Die Risikoanalyse erfordert eine entsprechende initiale Bewertung des Gesamtrisikos ("Brutto-Risiko") in der Bandbreite (sehr) niedrig bis (sehr) hoch anhand vorab definierter Bewertungsparameter. Diese Bewertungsparameter erfassen regelmäßig die "Schadenshöhe" und die "Eintrittswahrscheinlichkeit". Für beide Bewertungskriterien können weitere Unterkriterien definiert werden, um die Risikoeinschätzung präziseren und vereinheitlichen zu können.

Beispiele für Unterkriterien

Bewertungskriterium

Unterkriterium

Schadenshöhe

  • Transaktionshäufigkeit
  • Transaktionshöhe

Eintrittswahrscheinlichkeit

  • Rechtliche Komplexität
  • Tatsächliche Komplexität
  • Qualifikation des Personals

In Abhängigkeit von der Höhe des Brutto-Risikos sind dem spezifischen Einzelrisiko Maßnahmen entgegenzusetzen.

Folgende Tabelle stellt verkürzt unterschiedliche Ausprägungen von möglichen Gegenmaßnahmen dar:

Niedriges Brutto-Risiko

Mittleres Brutto-Risiko

Hohes Brutto-Risiko

risikomitigierende Maßnahmen

  • Arbeitsanweisung
  • Richtlinien / Handbücher
  • Schulungskonzept
  • Schulungen
  • Checklisten
  • Laufende Kommunikation
  • Fristenkontrolle
  • Prozessrichtlinien
  • 4-Augenprinzip
  • Kontrollen (automatisiert, workflowbasiert, vorlagenbasiert)

Aus der Kombination von Brutto-Risiko und mitigierenden Maßnahmen ergibt sich das Netto-Risiko, das im Ergebnis ein angemessen niedriges und akzeptierbares Restrisiko darstellen sollte.

Zeitrahmen für die Einführung eines TaxCMS

Die geschilderten Rahmenbedingungen und Projektinhalte machen deutlich, dass die Einführung eines TaxCMS einen angemessenen zeitlichen Rahmen erfordert. Bei der zeitlichen Komponente ist auch zu beachten, dass das Projekt nicht allein durch die Verwaltungsspitze und/oder die Kämmerei durchgeführt werden kann, sondern die Involvierung einer Vielzahl an Personen, die in die steuerlichen Prozesse eingebunden sind, erforderlich macht und deren Mitwirkung erfordert. Die Erfahrung der Praxis zeigt, dass erfolgreiche TaxCMS-Projekte (d.h. Systeme, die eine angemessene Schutzwirkung entfalten) regelmäßig einen Zeitraum von mindestens einem Jahr erfordern.

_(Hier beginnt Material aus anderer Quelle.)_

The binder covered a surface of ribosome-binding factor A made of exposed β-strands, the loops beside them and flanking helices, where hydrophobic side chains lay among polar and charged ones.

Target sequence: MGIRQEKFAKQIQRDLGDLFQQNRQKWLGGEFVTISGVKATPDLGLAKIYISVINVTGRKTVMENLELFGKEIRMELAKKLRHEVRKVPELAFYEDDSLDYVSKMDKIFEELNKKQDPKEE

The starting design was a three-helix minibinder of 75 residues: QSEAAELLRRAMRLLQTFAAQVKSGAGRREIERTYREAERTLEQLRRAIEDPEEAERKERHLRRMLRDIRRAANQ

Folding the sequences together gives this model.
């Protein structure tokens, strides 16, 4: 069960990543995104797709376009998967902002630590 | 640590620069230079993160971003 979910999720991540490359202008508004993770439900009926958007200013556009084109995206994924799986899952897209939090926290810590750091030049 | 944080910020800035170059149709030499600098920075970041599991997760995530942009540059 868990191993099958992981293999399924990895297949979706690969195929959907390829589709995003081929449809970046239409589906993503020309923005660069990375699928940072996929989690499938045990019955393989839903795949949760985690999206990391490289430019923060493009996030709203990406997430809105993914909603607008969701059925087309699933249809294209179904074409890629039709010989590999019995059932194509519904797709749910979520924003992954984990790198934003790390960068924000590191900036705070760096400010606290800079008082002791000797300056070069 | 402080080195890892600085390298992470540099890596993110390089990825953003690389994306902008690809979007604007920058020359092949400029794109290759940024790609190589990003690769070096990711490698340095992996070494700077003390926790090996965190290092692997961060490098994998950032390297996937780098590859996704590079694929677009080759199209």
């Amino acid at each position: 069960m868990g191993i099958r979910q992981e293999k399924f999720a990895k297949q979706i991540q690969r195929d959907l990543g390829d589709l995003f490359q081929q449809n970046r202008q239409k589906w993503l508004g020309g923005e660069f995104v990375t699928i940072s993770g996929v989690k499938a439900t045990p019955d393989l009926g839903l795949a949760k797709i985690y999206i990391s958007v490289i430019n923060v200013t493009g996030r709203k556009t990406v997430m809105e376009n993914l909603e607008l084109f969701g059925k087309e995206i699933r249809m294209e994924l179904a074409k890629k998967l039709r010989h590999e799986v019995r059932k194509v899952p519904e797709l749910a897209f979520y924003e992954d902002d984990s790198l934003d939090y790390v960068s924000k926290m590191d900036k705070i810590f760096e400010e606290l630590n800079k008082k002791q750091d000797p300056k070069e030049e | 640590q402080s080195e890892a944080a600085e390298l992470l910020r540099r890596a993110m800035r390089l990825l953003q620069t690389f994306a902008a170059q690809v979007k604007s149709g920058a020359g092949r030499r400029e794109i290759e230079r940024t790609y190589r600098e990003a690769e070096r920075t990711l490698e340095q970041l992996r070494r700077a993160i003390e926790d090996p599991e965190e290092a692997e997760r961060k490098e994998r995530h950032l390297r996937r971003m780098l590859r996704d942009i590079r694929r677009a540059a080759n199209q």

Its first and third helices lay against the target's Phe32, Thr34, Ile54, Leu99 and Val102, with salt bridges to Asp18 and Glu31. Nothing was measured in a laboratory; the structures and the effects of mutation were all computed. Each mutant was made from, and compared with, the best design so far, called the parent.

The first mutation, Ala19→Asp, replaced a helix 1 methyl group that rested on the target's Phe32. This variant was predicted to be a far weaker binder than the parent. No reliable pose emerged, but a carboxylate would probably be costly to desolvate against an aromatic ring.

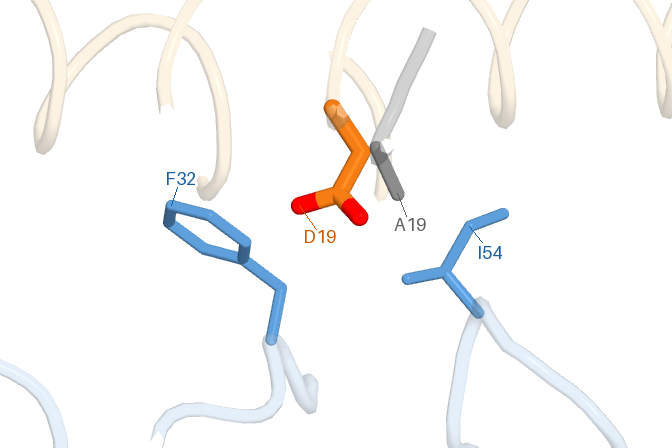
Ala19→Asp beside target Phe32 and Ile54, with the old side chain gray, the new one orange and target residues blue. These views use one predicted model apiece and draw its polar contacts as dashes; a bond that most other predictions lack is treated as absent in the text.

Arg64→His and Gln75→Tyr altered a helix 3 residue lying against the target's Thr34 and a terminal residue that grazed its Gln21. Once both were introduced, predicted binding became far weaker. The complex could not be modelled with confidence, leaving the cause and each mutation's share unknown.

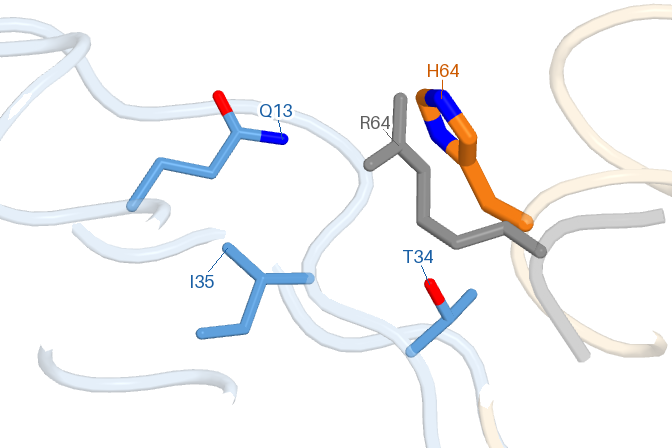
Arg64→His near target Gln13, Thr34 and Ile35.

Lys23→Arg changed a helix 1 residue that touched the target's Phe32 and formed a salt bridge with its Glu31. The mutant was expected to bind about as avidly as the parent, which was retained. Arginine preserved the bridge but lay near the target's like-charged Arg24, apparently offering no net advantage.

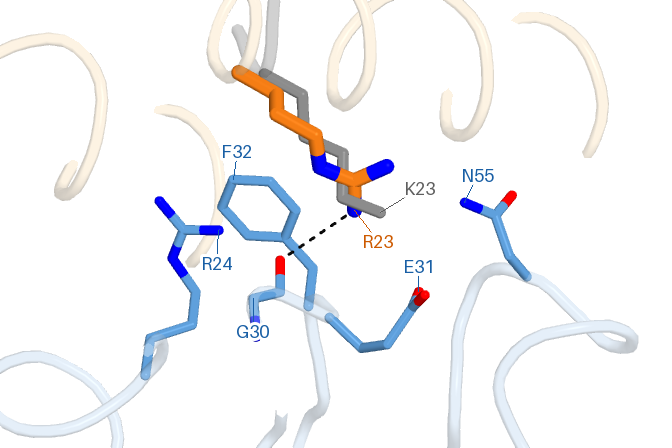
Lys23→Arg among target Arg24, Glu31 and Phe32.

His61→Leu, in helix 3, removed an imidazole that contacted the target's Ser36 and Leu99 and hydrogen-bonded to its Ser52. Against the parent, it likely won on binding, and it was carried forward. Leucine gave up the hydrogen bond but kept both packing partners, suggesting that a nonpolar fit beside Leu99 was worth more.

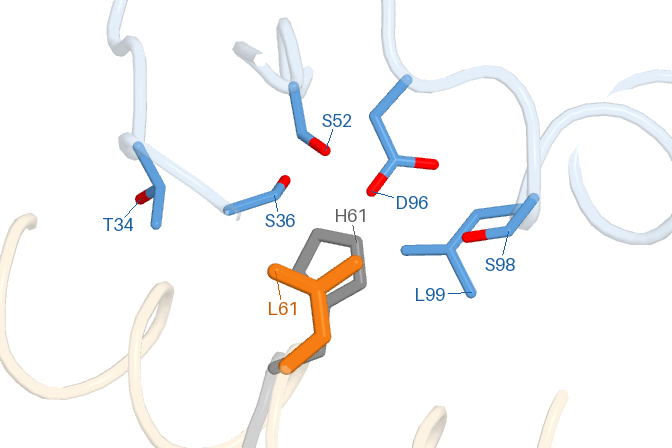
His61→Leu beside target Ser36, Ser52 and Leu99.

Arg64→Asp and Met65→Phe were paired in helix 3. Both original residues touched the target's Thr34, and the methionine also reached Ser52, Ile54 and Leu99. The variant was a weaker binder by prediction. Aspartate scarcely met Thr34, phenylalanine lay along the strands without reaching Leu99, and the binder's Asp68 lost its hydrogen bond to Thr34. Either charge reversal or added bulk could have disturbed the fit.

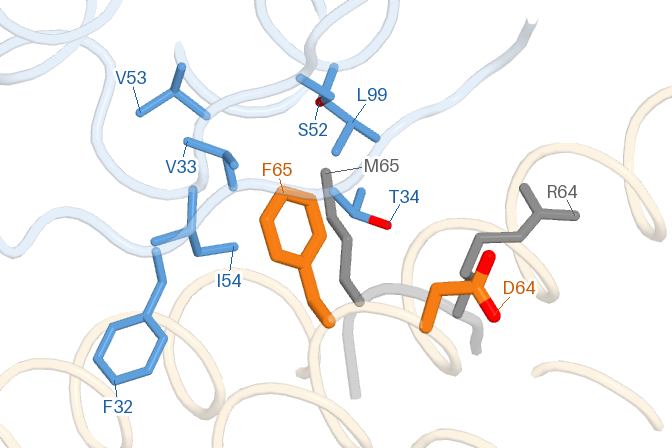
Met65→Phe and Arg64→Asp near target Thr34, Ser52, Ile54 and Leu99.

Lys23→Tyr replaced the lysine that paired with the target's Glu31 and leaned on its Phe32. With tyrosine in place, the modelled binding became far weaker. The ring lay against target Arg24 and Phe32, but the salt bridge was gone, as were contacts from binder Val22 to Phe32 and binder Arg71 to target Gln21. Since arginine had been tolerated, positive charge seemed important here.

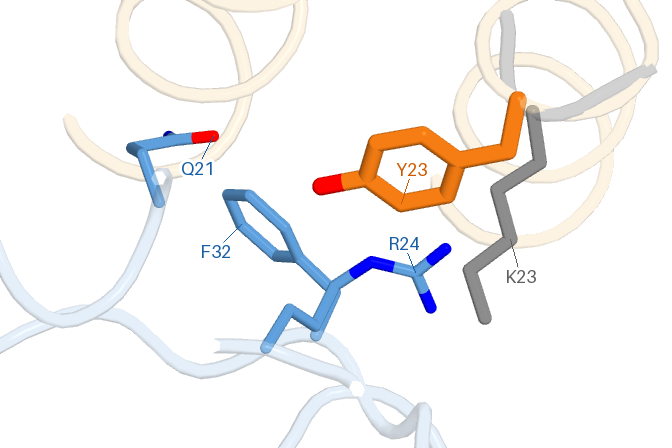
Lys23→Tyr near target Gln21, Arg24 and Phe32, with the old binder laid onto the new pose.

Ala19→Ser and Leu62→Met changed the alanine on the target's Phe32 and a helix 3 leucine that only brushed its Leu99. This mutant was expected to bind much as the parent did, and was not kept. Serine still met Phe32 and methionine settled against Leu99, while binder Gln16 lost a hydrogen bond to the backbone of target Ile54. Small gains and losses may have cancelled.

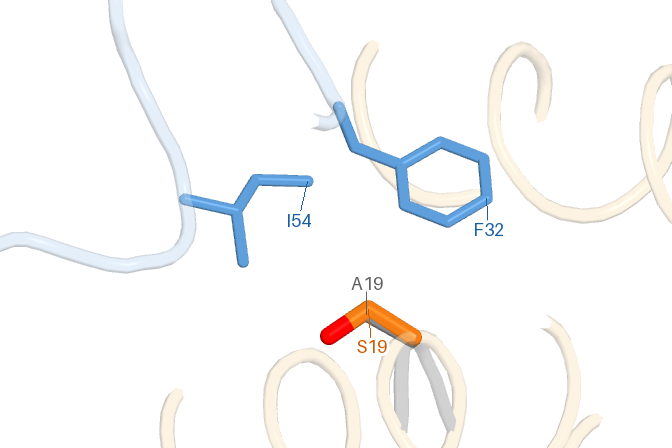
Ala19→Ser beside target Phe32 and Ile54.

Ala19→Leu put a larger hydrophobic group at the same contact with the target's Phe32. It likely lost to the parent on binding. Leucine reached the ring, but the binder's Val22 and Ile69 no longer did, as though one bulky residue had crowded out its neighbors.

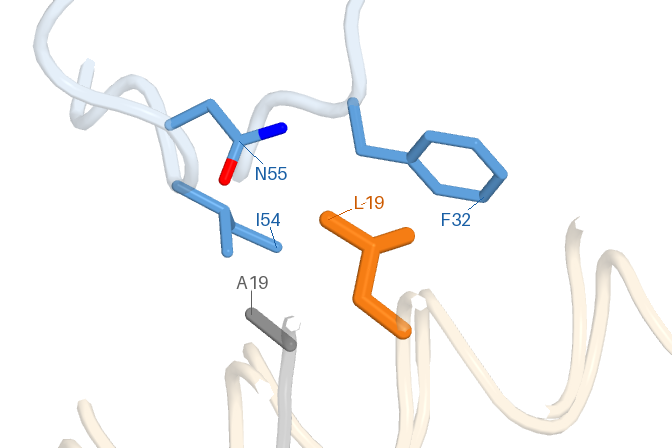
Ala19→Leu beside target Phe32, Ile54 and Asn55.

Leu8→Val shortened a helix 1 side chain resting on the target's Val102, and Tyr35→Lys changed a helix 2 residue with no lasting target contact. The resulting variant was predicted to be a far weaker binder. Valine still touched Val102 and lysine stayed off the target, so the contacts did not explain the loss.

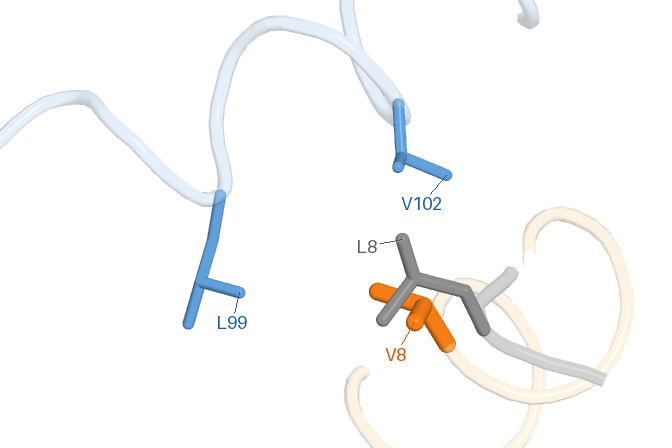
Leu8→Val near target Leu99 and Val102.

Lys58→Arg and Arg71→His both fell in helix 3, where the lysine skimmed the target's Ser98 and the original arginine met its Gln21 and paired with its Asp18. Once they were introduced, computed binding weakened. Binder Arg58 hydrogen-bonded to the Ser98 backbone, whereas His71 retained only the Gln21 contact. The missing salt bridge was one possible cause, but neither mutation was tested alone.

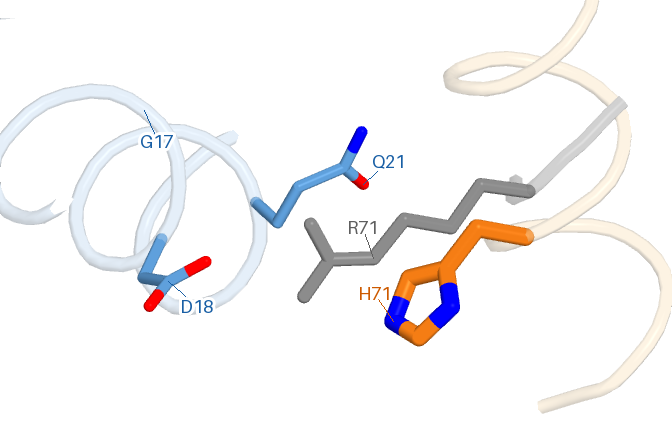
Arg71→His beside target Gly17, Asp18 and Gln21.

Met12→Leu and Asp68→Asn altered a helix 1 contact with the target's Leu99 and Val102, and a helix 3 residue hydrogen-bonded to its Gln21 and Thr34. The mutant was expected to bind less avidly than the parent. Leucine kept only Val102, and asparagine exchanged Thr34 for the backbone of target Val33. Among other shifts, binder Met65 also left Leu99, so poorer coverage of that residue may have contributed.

Die Vorteile eines TaxCMS liegen in einer deutlichen Fehlerreduzierung, der Vermeidung von straf- und bußgeldrechtlichen Sanktionen sowie der Reduzierung des Risikos der Geltendmachung von Schadenersatzansprüchen gegen die handelnden Personen und rechtfertigen deshalb diesen (zeitlichen) Aufwand.